French ecclesiastical historian (1648– 1697)

Joseph Anthelmi (Antelmi; 25 July 1648 at Fréjus – 21 June 1697 at Fréjus) was a French ecclesiastical historian.

==Life==
Several of Anthelmi's ancestors had occupied canonries in Fréjus, the history and traditions of which they had investigated and preserved. Joseph, feeling himself called to the priesthood, betook himself to Lyon, where he entered on the study of theology under the François de la Chaise, a Jesuit priest.

On being ordained, Anthelmi returned to Provence, and was soon made canon of Fréjus Cathedral, though he preferred study. His uncles, Pierre and Nicolas, had published a work on the former incumbents of the See of Fréjus; Anthelmi resolved to devote himself especially to the history of the French Catholic Church, beginning with his own diocese.

In 1694, Anthelmi was made vicar-general to the Bishop of Pamiers; but his health was bad, and he returned to his native city in a vain attempt to recuperate.

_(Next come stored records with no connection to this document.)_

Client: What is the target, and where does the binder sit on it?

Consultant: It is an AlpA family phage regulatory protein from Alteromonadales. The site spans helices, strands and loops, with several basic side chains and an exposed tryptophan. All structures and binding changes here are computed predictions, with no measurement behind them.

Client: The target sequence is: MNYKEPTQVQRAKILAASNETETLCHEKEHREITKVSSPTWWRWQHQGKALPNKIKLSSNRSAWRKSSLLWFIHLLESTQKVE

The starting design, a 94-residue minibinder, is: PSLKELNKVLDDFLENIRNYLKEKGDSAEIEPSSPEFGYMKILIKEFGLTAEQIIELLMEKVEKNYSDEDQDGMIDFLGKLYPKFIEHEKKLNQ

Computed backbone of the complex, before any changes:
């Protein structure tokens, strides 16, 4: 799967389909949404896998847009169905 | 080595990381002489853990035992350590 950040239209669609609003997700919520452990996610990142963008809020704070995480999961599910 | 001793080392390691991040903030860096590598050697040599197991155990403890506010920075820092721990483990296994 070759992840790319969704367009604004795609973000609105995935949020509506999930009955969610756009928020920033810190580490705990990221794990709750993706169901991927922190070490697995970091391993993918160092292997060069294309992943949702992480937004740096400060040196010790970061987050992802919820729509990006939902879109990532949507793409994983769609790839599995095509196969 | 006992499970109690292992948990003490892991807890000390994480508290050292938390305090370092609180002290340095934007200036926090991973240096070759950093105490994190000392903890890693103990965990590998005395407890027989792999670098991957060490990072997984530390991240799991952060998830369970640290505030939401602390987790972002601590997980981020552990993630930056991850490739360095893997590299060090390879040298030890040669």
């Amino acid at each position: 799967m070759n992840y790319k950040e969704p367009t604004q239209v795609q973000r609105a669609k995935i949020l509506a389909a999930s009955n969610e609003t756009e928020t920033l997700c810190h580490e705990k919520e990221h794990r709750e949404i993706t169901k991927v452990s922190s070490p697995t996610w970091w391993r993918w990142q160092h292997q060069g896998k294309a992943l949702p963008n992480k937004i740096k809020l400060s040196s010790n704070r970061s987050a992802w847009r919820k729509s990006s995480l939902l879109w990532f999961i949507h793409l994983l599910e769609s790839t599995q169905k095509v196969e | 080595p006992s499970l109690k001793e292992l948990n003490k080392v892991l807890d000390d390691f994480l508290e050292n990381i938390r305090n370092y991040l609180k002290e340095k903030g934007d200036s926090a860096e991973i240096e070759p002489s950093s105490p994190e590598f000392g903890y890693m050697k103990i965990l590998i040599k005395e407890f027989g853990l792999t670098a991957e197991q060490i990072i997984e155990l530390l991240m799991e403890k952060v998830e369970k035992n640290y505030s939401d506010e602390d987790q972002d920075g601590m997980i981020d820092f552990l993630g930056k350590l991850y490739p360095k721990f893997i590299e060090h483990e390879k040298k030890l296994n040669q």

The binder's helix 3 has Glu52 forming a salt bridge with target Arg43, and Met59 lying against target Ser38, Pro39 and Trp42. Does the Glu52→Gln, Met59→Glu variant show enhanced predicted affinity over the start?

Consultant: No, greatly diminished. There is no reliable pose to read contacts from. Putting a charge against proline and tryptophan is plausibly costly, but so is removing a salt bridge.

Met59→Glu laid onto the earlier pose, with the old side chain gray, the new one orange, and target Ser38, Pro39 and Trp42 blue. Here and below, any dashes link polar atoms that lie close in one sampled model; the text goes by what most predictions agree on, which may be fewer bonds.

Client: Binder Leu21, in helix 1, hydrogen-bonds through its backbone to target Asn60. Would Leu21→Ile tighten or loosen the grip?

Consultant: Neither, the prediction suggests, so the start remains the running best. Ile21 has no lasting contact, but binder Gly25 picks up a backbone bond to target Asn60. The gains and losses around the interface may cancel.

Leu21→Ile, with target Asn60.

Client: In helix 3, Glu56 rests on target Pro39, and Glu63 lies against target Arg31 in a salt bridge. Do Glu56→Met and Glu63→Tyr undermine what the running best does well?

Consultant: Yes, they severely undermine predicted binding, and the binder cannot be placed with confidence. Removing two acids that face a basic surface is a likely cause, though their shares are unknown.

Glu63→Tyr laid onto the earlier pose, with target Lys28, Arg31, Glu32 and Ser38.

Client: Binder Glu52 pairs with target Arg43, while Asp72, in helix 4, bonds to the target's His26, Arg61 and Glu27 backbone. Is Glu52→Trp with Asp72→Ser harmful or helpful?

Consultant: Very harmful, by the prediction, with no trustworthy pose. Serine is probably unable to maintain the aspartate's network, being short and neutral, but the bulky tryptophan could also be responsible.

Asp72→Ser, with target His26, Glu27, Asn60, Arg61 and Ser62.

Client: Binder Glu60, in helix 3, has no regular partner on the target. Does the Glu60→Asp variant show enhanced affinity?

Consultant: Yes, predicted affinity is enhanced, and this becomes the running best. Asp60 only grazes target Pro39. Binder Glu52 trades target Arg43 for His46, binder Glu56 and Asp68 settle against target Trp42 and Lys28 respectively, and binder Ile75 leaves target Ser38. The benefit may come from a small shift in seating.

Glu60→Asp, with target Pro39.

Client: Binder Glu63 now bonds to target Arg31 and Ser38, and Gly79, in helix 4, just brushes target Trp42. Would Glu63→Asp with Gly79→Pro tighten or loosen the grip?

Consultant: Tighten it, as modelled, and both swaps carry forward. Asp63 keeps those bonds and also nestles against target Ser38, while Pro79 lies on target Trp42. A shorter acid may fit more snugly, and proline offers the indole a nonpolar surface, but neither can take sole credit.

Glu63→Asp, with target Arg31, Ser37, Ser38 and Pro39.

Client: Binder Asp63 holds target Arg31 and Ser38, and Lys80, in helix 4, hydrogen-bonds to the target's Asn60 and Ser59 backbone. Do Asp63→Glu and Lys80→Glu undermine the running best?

Here he died in his forty-ninth year.

==Controversy==
Anthelmi's first work appeared in 1680, De inito ecclesiae Forojuliensis dissertatio chronologica, critica, profano-sacra. Pasquier Quesnel, was then at the height of his reputation, and was agitating France on the question of the real author of the De vocatione gentium, the Responsiones pro Augustino ad Capitula Gallorum and the Epistola ad Demetriadem (Patrologia Latina, LI, 647,158; LV, 162). In his opinion these had been written by Leo the Great. Against him Anthelmi supported the authorship of Prosper of Aquitaine. The contest was maintained by both parties, their letters being published in the Journal des Savants, in 1689.

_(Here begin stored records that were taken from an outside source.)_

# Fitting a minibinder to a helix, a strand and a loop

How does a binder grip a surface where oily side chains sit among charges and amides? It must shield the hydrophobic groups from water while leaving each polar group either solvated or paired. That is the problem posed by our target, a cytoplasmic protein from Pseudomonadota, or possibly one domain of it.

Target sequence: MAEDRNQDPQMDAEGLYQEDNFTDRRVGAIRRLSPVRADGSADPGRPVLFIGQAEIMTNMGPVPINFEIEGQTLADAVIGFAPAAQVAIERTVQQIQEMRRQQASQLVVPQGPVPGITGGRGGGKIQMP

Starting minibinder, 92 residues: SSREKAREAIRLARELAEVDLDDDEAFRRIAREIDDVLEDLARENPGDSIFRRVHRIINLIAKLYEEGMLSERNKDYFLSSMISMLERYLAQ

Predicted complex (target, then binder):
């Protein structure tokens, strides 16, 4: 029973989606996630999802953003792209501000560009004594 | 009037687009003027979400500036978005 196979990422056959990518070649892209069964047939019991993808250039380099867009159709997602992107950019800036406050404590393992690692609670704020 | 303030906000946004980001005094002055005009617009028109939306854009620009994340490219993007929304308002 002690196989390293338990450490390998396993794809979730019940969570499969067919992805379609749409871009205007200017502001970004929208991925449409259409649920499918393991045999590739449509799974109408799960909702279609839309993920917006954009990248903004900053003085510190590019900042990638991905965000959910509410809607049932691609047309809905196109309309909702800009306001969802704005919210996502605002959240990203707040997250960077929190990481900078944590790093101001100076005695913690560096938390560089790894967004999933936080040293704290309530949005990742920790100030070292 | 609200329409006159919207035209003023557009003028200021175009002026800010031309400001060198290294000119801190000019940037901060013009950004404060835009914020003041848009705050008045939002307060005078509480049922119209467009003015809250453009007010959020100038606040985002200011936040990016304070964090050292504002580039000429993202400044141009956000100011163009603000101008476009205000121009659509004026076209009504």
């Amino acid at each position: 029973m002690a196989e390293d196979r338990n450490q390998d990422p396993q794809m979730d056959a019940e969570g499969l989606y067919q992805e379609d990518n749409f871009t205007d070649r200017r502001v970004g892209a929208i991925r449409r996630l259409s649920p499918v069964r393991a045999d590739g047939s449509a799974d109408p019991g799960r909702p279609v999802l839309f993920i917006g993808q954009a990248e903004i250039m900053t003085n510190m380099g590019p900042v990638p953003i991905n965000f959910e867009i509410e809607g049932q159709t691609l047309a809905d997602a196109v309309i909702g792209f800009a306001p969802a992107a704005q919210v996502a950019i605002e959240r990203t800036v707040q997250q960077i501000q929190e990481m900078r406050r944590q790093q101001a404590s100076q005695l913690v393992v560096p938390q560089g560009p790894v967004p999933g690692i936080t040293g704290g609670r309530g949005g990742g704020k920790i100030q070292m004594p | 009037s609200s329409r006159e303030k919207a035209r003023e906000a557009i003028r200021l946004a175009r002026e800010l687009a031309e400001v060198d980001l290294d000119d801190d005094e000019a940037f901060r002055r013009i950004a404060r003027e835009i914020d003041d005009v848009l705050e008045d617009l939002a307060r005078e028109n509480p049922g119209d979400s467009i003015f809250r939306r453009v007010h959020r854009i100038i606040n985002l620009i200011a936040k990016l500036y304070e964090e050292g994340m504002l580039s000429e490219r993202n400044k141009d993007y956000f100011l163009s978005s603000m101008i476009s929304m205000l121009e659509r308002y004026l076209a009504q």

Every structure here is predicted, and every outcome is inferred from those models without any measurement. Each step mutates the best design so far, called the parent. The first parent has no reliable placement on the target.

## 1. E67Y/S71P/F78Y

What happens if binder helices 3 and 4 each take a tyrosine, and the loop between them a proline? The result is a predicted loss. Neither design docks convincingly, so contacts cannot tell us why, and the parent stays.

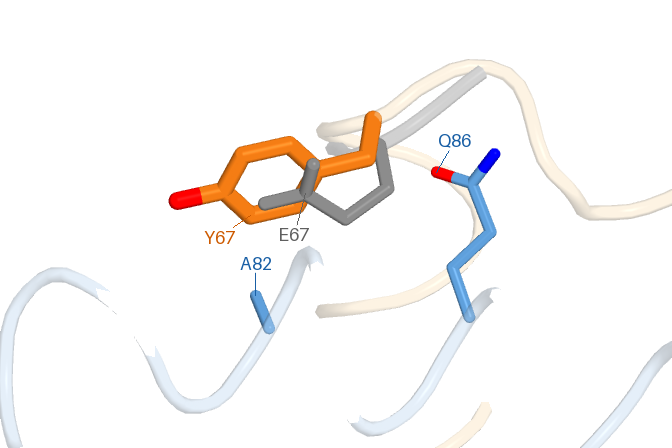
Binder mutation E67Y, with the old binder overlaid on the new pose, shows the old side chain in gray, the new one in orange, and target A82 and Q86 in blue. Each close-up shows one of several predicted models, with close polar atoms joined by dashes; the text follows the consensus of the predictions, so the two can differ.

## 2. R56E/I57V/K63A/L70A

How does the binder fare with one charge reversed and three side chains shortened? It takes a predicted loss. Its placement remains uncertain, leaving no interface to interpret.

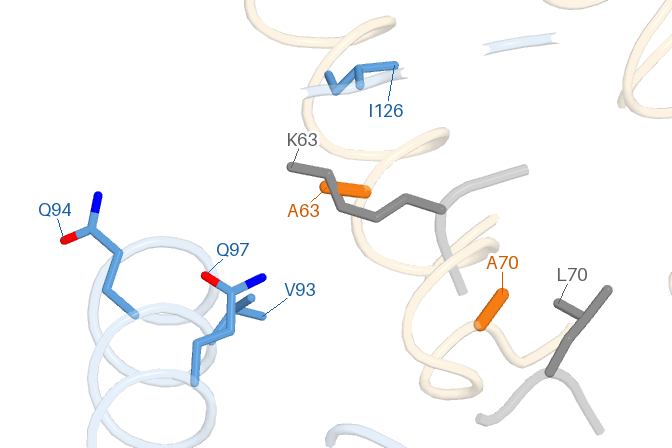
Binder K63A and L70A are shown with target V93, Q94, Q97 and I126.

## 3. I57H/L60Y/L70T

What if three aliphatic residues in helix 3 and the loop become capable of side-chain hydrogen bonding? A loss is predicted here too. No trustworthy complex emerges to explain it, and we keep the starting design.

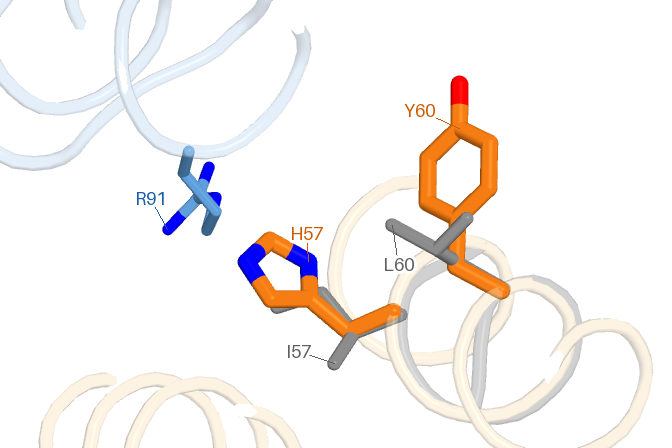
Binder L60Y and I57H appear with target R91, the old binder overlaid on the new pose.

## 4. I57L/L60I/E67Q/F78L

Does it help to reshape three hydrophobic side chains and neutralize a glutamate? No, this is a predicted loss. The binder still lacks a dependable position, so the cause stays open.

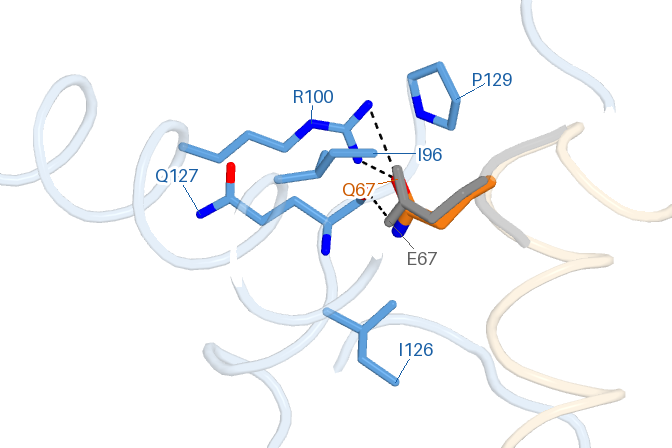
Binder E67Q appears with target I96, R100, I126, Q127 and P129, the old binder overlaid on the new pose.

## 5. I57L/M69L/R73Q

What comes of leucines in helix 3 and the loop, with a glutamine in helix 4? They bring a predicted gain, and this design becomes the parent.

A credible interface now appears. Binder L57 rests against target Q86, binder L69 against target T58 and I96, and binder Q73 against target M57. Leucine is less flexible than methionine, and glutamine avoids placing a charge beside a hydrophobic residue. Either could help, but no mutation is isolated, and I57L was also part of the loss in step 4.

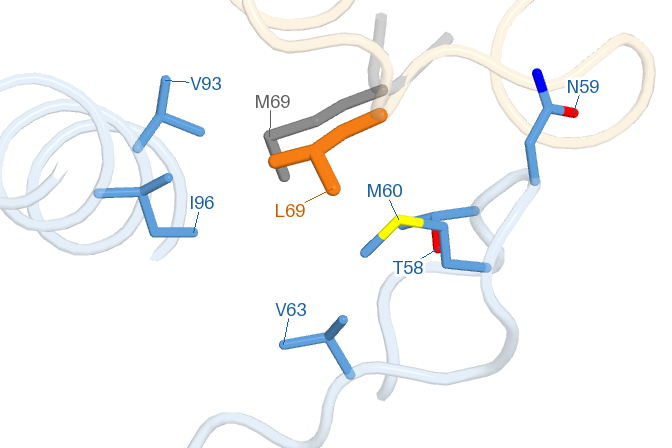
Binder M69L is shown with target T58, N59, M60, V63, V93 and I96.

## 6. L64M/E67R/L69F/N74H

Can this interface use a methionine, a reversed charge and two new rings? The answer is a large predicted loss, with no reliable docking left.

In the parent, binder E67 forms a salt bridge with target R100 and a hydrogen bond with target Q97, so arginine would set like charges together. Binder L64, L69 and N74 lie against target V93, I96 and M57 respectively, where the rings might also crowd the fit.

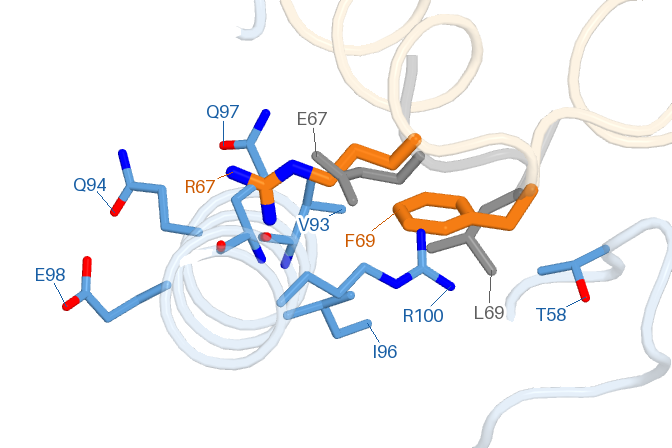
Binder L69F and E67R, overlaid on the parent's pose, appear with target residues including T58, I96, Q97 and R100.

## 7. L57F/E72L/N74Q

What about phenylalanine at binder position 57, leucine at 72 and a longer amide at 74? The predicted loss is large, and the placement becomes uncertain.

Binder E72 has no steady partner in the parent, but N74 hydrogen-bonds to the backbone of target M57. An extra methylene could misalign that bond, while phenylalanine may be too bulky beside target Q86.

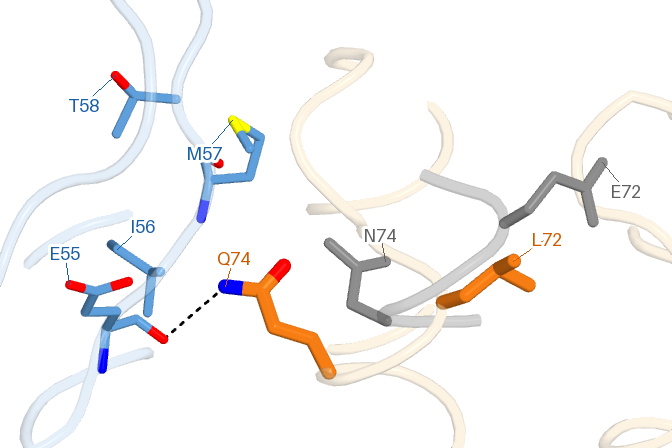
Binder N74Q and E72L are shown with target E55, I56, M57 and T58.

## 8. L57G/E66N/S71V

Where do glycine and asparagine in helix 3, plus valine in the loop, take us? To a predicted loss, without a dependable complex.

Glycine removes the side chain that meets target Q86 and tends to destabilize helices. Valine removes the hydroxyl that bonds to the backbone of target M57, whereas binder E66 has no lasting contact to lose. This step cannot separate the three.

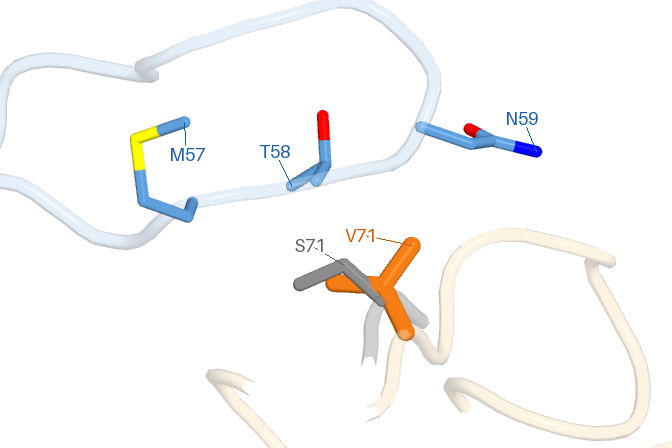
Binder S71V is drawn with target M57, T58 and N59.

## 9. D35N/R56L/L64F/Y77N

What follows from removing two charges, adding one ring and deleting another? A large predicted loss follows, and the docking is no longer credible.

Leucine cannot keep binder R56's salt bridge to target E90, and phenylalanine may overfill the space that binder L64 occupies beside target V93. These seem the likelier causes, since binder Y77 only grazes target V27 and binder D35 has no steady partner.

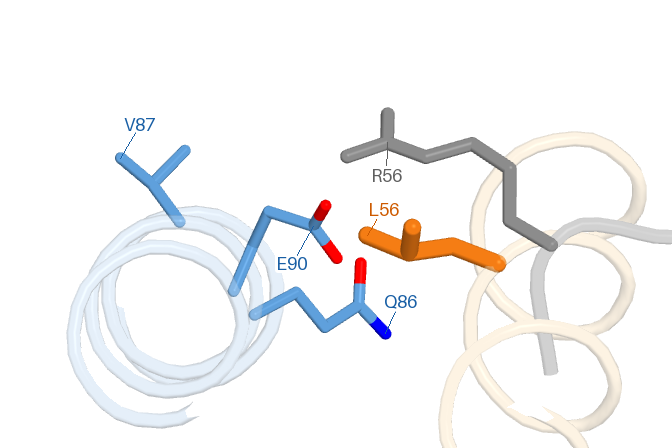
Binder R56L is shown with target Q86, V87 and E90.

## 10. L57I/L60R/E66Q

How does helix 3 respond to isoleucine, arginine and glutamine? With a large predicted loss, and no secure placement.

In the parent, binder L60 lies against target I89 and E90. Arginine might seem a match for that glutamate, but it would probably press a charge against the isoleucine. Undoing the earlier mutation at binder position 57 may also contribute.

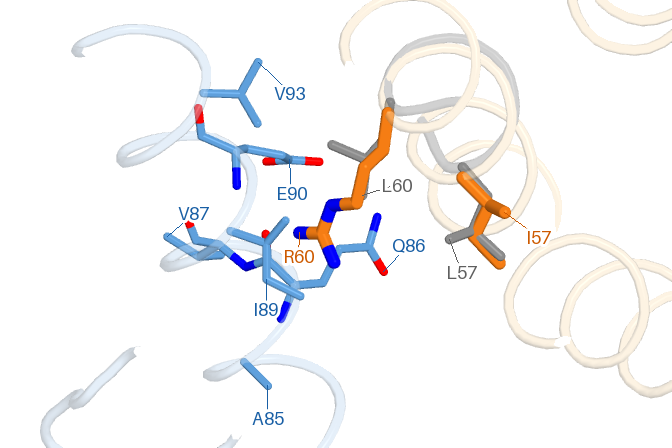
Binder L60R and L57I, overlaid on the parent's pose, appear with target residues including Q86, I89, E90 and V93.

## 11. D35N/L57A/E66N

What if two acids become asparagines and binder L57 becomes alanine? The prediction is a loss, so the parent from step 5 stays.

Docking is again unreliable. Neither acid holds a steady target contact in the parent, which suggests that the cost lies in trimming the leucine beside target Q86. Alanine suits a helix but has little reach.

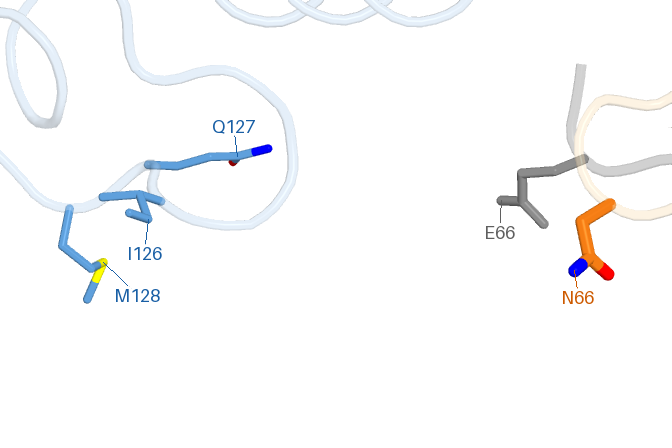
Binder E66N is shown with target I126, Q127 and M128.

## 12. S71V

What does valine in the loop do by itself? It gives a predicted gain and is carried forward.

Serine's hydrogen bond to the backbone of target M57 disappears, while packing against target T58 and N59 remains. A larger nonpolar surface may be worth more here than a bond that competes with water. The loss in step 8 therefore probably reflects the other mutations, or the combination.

Toward the close of the same year, Anthelmi vindicated his position by the publication at Paris of his work De veris operibus SS. Patrum Leonis et Prosperi. The opposition between Anthelmi and Quesnel burst out anew in regard to the authorship of the Athanasian Creed. Quesnel thought it the work of Vigilius, Bishop of Thapsus, in Africa, who towards the end of the fifth century was driven from his see by Huneric, King of the Vandals, and taking refuge in Constantinople wrote against the Arians, Eutychians, and Nestorians, attributing his own works to Augustine of Hippo and Athanasius of Alexandria. Anthelmi, on the contrary, inclined to the view of Pithou, père, (Note: Pierre Pithou (1496—1554) was a distinguished scholar and lawyer, the father of François Pithou, Jean Pithou, Nicolas Pithou and Pierre Pithou, fils.) who attributed it to Vincent of Lérins; and in 1693 he published his Nova de symbolo Athanasiano disquisitio. In this work Anthelmi sought to prove that the Creed cannot be the production of Athanasius, as it was composed not earlier than the fifth century; and that its author was a Gaul. Vincent was known to have had the intention of filling out at length a confession of faith in the mysteries of the Trinity and the Incarnation; this, taken in conjunction with the similarity of style and expression between the Athanasian Creed and the writings of Vincent, is the foundation of Anthelmi's argument.

==Family==
His brother Charles, Bishop of Grasse, collected and published several other historical papers, the most notable of which was a pamphlet, The Life and Death of St. Martin of Tours.